▶ _Exercise brief_: Go through the records below and show every line with the string "acid".

▶ _Material for this exercise_:
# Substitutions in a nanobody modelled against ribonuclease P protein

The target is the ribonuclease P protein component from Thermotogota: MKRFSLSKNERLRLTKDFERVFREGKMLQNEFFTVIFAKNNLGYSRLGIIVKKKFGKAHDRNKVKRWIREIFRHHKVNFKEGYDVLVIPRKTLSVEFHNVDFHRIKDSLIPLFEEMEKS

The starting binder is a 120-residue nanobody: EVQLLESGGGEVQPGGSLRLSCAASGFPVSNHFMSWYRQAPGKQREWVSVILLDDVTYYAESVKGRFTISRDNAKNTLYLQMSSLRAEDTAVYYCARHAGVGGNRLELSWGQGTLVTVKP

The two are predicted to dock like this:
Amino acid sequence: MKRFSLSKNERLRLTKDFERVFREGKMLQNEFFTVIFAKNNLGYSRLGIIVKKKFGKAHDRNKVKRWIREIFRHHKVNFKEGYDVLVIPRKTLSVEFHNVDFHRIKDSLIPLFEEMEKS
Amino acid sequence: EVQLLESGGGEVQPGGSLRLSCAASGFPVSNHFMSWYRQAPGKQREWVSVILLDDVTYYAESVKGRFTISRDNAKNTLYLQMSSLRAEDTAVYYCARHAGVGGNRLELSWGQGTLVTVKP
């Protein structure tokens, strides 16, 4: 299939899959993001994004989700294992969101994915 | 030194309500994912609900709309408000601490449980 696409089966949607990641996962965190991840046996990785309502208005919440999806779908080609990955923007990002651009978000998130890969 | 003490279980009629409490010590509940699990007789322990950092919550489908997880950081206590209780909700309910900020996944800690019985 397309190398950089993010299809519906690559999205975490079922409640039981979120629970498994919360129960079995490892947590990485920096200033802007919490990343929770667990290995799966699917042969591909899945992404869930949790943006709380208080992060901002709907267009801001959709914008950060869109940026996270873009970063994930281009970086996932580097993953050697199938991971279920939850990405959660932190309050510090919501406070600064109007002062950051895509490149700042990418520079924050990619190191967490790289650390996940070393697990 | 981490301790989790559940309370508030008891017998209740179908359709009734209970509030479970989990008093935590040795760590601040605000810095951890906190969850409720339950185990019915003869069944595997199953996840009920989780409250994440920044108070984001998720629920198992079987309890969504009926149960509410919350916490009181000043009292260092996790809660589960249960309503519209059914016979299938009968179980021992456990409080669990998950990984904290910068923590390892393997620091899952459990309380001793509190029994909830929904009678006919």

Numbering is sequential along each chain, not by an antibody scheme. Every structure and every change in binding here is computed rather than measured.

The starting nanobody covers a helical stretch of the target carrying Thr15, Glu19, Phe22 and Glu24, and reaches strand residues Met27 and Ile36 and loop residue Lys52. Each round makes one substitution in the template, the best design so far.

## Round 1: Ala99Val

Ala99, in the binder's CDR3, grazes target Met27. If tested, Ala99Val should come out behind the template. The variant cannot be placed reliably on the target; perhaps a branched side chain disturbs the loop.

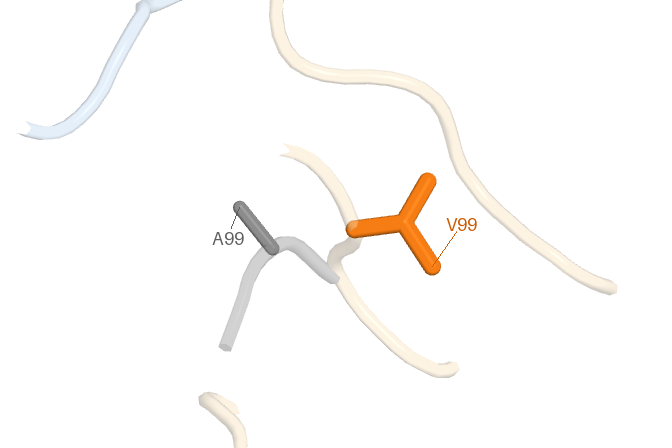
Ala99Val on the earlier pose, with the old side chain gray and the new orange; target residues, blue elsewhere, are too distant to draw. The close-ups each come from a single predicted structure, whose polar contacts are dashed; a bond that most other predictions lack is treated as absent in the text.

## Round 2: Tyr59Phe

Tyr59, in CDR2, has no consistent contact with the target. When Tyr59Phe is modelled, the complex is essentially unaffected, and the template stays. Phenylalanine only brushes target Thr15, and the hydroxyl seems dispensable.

▶ _Reply to the exercise_:
Amino acid sequence: MKRFSLSKNERLRLTKDFERVFREGKMLQNEFFTVIFAKNNLGYSRLGIIVKKKFGKAHDRNKVKRWIREIFRHHKVNFKEGYDVLVIPRKTLSVEFHNVDFHRIKDSLIPLFEEMEKS
Amino acid sequence: EVQLLESGGGEVQPGGSLRLSCAASGFPVSNHFMSWYRQAPGKQREWVSVILLDDVTYYAESVKGRFTISRDNAKNTLYLQMSSLRAEDTAVYYCARHAGVGGNRLELSWGQGTLVTVKP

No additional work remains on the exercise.